**WHAT NEEDS TO BE DONE**.
Every record here must be copied exactly, except for the images it holds.

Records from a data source
===
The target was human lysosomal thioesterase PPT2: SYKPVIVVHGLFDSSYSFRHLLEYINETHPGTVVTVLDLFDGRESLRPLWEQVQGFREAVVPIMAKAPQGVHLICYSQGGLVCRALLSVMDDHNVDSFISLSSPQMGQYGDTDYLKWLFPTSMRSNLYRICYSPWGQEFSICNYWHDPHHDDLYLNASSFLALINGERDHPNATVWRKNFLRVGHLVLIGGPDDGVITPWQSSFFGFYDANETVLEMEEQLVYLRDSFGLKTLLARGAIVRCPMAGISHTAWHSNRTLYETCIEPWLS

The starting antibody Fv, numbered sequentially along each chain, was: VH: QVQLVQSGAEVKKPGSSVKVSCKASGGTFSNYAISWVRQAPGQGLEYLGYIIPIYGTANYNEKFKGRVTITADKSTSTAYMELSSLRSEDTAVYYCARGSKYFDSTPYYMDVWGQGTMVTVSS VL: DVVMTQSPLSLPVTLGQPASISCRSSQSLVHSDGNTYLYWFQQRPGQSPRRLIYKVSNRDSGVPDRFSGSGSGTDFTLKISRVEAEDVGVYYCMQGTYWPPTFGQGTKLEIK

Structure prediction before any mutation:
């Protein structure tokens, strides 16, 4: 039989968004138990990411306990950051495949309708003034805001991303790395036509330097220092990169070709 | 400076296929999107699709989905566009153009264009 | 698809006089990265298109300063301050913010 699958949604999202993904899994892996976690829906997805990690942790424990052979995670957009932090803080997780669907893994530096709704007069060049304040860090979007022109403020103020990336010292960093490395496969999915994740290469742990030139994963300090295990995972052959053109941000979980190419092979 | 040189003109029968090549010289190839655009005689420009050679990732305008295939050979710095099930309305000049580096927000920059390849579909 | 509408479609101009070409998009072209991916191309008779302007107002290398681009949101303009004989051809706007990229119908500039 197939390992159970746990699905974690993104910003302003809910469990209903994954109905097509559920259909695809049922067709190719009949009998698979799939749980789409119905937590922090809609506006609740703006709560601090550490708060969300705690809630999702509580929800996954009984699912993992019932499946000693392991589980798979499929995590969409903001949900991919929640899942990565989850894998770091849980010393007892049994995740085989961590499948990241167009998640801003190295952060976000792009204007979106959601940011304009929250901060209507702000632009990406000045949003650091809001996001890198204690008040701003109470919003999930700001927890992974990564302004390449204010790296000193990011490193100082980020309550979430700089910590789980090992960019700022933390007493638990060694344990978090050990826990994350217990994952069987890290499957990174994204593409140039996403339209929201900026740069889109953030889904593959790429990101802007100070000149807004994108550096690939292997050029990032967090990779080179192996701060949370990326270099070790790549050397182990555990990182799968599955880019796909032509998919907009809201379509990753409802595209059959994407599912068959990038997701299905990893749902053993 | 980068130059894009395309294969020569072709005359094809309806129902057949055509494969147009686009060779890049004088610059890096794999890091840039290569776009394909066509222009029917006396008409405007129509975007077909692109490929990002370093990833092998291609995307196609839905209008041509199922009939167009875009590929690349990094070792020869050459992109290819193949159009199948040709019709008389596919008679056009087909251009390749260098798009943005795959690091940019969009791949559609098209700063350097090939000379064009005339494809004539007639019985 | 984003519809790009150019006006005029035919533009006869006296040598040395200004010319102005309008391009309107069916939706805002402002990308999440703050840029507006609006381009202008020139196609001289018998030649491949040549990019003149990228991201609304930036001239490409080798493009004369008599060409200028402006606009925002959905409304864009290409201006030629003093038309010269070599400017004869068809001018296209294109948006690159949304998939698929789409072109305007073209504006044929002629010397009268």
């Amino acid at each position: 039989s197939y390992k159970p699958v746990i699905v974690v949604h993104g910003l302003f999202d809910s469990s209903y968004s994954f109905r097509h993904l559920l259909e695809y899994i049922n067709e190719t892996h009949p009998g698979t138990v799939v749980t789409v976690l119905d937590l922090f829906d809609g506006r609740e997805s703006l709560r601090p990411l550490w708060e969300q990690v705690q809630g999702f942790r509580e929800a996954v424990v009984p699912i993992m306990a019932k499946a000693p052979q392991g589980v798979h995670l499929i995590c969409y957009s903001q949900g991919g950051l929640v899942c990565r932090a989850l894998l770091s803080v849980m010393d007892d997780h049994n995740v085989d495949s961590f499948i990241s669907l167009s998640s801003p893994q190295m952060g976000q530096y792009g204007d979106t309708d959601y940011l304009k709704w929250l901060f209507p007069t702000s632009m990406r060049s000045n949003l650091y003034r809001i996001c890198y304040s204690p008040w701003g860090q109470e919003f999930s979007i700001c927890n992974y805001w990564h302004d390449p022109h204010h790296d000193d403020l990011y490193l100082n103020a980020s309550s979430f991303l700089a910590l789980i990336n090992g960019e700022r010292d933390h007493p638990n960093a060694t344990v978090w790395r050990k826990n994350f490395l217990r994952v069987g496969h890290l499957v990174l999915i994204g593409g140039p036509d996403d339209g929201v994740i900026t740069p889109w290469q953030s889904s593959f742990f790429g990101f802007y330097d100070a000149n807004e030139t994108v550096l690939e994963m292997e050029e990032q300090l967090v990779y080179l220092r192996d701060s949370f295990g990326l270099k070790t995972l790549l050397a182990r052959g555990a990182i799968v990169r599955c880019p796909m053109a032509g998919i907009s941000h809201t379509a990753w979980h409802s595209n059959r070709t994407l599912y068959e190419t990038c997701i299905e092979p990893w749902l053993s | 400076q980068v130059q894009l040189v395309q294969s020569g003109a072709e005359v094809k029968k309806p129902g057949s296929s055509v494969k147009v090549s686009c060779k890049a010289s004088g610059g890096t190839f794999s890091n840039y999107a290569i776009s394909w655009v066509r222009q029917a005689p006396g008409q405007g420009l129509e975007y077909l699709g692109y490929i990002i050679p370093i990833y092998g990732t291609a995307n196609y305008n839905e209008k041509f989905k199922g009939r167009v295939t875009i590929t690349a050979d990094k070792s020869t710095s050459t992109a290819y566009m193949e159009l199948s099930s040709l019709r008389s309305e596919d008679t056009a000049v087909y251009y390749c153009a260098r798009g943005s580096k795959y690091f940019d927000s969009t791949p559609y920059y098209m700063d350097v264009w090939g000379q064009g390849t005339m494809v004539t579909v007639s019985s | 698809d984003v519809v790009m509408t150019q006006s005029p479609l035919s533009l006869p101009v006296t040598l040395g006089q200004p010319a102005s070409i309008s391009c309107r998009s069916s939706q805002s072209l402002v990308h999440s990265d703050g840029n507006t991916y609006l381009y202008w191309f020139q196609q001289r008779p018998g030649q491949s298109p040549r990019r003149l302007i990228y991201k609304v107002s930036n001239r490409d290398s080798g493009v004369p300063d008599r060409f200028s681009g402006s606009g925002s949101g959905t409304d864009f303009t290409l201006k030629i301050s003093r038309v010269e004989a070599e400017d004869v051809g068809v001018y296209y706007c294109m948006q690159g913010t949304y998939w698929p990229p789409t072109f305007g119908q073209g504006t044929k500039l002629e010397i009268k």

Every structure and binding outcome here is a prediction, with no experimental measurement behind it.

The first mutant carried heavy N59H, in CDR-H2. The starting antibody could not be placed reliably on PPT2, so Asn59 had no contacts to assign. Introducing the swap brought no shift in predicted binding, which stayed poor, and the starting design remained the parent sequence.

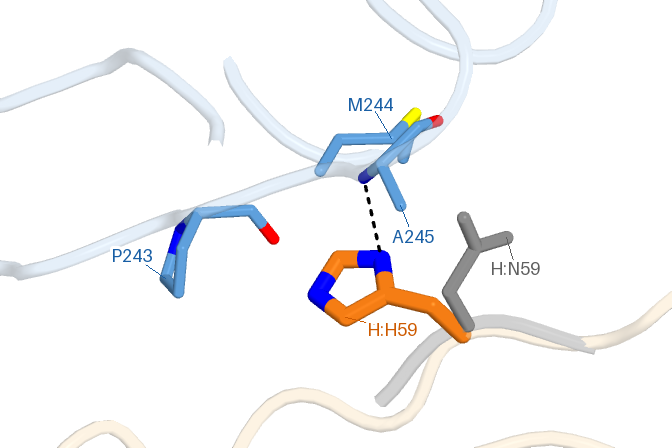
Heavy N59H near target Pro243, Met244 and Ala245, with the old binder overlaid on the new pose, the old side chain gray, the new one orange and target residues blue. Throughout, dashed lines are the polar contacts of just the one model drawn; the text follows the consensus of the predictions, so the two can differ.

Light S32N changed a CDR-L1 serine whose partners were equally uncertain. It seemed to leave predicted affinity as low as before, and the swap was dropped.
===
**RESPONSE TO THE EXERCISE**.
The target was human lysosomal thioesterase PPT2: SYKPVIVVHGLFDSSYSFRHLLEYINETHPGTVVTVLDLFDGRESLRPLWEQVQGFREAVVPIMAKAPQGVHLICYSQGGLVCRALLSVMDDHNVDSFISLSSPQMGQYGDTDYLKWLFPTSMRSNLYRICYSPWGQEFSICNYWHDPHHDDLYLNASSFLALINGERDHPNATVWRKNFLRVGHLVLIGGPDDGVITPWQSSFFGFYDANETVLEMEEQLVYLRDSFGLKTLLARGAIVRCPMAGISHTAWHSNRTLYETCIEPWLS

The starting antibody Fv, numbered sequentially along each chain, was: VH: QVQLVQSGAEVKKPGSSVKVSCKASGGTFSNYAISWVRQAPGQGLEYLGYIIPIYGTANYNEKFKGRVTITADKSTSTAYMELSSLRSEDTAVYYCARGSKYFDSTPYYMDVWGQGTMVTVSS VL: DVVMTQSPLSLPVTLGQPASISCRSSQSLVHSDGNTYLYWFQQRPGQSPRRLIYKVSNRDSGVPDRFSGSGSGTDFTLKISRVEAEDVGVYYCMQGTYWPPTFGQGTKLEIK

Structure prediction before any mutation:
């Protein structure tokens, strides 16, 4: 039989968004138990990411306990950051495949309708003034805001991303790395036509330097220092990169070709 | 400076296929999107699709989905566009153009264009 | 698809006089990265298109300063301050913010 699958949604999202993904899994892996976690829906997805990690942790424990052979995670957009932090803080997780669907893994530096709704007069060049304040860090979007022109403020103020990336010292960093490395496969999915994740290469742990030139994963300090295990995972052959053109941000979980190419092979 | 040189003109029968090549010289190839655009005689420009050679990732305008295939050979710095099930309305000049580096927000920059390849579909 | 509408479609101009070409998009072209991916191309008779302007107002290398681009949101303009004989051809706007990229119908500039 197939390992159970746990699905974690993104910003302003809910469990209903994954109905097509559920259909695809049922067709190719009949009998698979799939749980789409119905937590922090809609506006609740703006709560601090550490708060969300705690809630999702509580929800996954009984699912993992019932499946000693392991589980798979499929995590969409903001949900991919929640899942990565989850894998770091849980010393007892049994995740085989961590499948990241167009998640801003190295952060976000792009204007979106959601940011304009929250901060209507702000632009990406000045949003650091809001996001890198204690008040701003109470919003999930700001927890992974990564302004390449204010790296000193990011490193100082980020309550979430700089910590789980090992960019700022933390007493638990060694344990978090050990826990994350217990994952069987890290499957990174994204593409140039996403339209929201900026740069889109953030889904593959790429990101802007100070000149807004994108550096690939292997050029990032967090990779080179192996701060949370990326270099070790790549050397182990555990990182799968599955880019796909032509998919907009809201379509990753409802595209059959994407599912068959990038997701299905990893749902053993 | 980068130059894009395309294969020569072709005359094809309806129902057949055509494969147009686009060779890049004088610059890096794999890091840039290569776009394909066509222009029917006396008409405007129509975007077909692109490929990002370093990833092998291609995307196609839905209008041509199922009939167009875009590929690349990094070792020869050459992109290819193949159009199948040709019709008389596919008679056009087909251009390749260098798009943005795959690091940019969009791949559609098209700063350097090939000379064009005339494809004539007639019985 | 984003519809790009150019006006005029035919533009006869006296040598040395200004010319102005309008391009309107069916939706805002402002990308999440703050840029507006609006381009202008020139196609001289018998030649491949040549990019003149990228991201609304930036001239490409080798493009004369008599060409200028402006606009925002959905409304864009290409201006030629003093038309010269070599400017004869068809001018296209294109948006690159949304998939698929789409072109305007073209504006044929002629010397009268």
């Amino acid at each position: 039989s197939y390992k159970p699958v746990i699905v974690v949604h993104g910003l302003f999202d809910s469990s209903y968004s994954f109905r097509h993904l559920l259909e695809y899994i049922n067709e190719t892996h009949p009998g698979t138990v799939v749980t789409v976690l119905d937590l922090f829906d809609g506006r609740e997805s703006l709560r601090p990411l550490w708060e969300q990690v705690q809630g999702f942790r509580e929800a996954v424990v009984p699912i993992m306990a019932k499946a000693p052979q392991g589980v798979h995670l499929i995590c969409y957009s903001q949900g991919g950051l929640v899942c990565r932090a989850l894998l770091s803080v849980m010393d007892d997780h049994n995740v085989d495949s961590f499948i990241s669907l167009s998640s801003p893994q190295m952060g976000q530096y792009g204007d979106t309708d959601y940011l304009k709704w929250l901060f209507p007069t702000s632009m990406r060049s000045n949003l650091y003034r809001i996001c890198y304040s204690p008040w701003g860090q109470e919003f999930s979007i700001c927890n992974y805001w990564h302004d390449p022109h204010h790296d000193d403020l990011y490193l100082n103020a980020s309550s979430f991303l700089a910590l789980i990336n090992g960019e700022r010292d933390h007493p638990n960093a060694t344990v978090w790395r050990k826990n994350f490395l217990r994952v069987g496969h890290l499957v990174l999915i994204g593409g140039p036509d996403d339209g929201v994740i900026t740069p889109w290469q953030s889904s593959f742990f790429g990101f802007y330097d100070a000149n807004e030139t994108v550096l690939e994963m292997e050029e990032q300090l967090v990779y080179l220092r192996d701060s949370f295990g990326l270099k070790t995972l790549l050397a182990r052959g555990a990182i799968v990169r599955c880019p796909m053109a032509g998919i907009s941000h809201t379509a990753w979980h409802s595209n059959r070709t994407l599912y068959e190419t990038c997701i299905e092979p990893w749902l053993s | 400076q980068v130059q894009l040189v395309q294969s020569g003109a072709e005359v094809k029968k309806p129902g057949s296929s055509v494969k147009v090549s686009c060779k890049a010289s004088g610059g890096t190839f794999s890091n840039y999107a290569i776009s394909w655009v066509r222009q029917a005689p006396g008409q405007g420009l129509e975007y077909l699709g692109y490929i990002i050679p370093i990833y092998g990732t291609a995307n196609y305008n839905e209008k041509f989905k199922g009939r167009v295939t875009i590929t690349a050979d990094k070792s020869t710095s050459t992109a290819y566009m193949e159009l199948s099930s040709l019709r008389s309305e596919d008679t056009a000049v087909y251009y390749c153009a260098r798009g943005s580096k795959y690091f940019d927000s969009t791949p559609y920059y098209m700063d350097v264009w090939g000379q064009g390849t005339m494809v004539t579909v007639s019985s | 698809d984003v519809v790009m509408t150019q006006s005029p479609l035919s533009l006869p101009v006296t040598l040395g006089q200004p010319a102005s070409i309008s391009c309107r998009s069916s939706q805002s072209l402002v990308h999440s990265d703050g840029n507006t991916y609006l381009y202008w191309f020139q196609q001289r008779p018998g030649q491949s298109p040549r990019r003149l302007i990228y991201k609304v107002s930036n001239r490409d290398s080798g493009v004369p300063d008599r060409f200028s681009g402006s606009g925002s949101g959905t409304d864009f303009t290409l201006k030629i301050s003093r038309v010269e004989a070599e400017d004869v051809g068809v001018y296209y706007c294109m948006q690159g913010t949304y998939w698929p990229p789409t072109f305007g119908q073209g504006t044929k500039l002629e010397i009268k």

Every structure and binding outcome here is a prediction, with no experimental measurement behind it.

The first mutant carried heavy N59H, in CDR-H2. The starting antibody could not be placed reliably on PPT2, so Asn59 had no contacts to assign. Introducing the swap brought no shift in predicted binding, which stayed poor, and the starting design remained the parent sequence.

Heavy N59H near target Pro243, Met244 and Ala245, with the old binder overlaid on the new pose, the old side chain gray, the new one orange and target residues blue. Throughout, dashed lines are the polar contacts of just the one model drawn; the text follows the consensus of the predictions, so the two can differ.

Light S32N changed a CDR-L1 serine whose partners were equally uncertain. It seemed to leave predicted affinity as low as before, and the swap was dropped.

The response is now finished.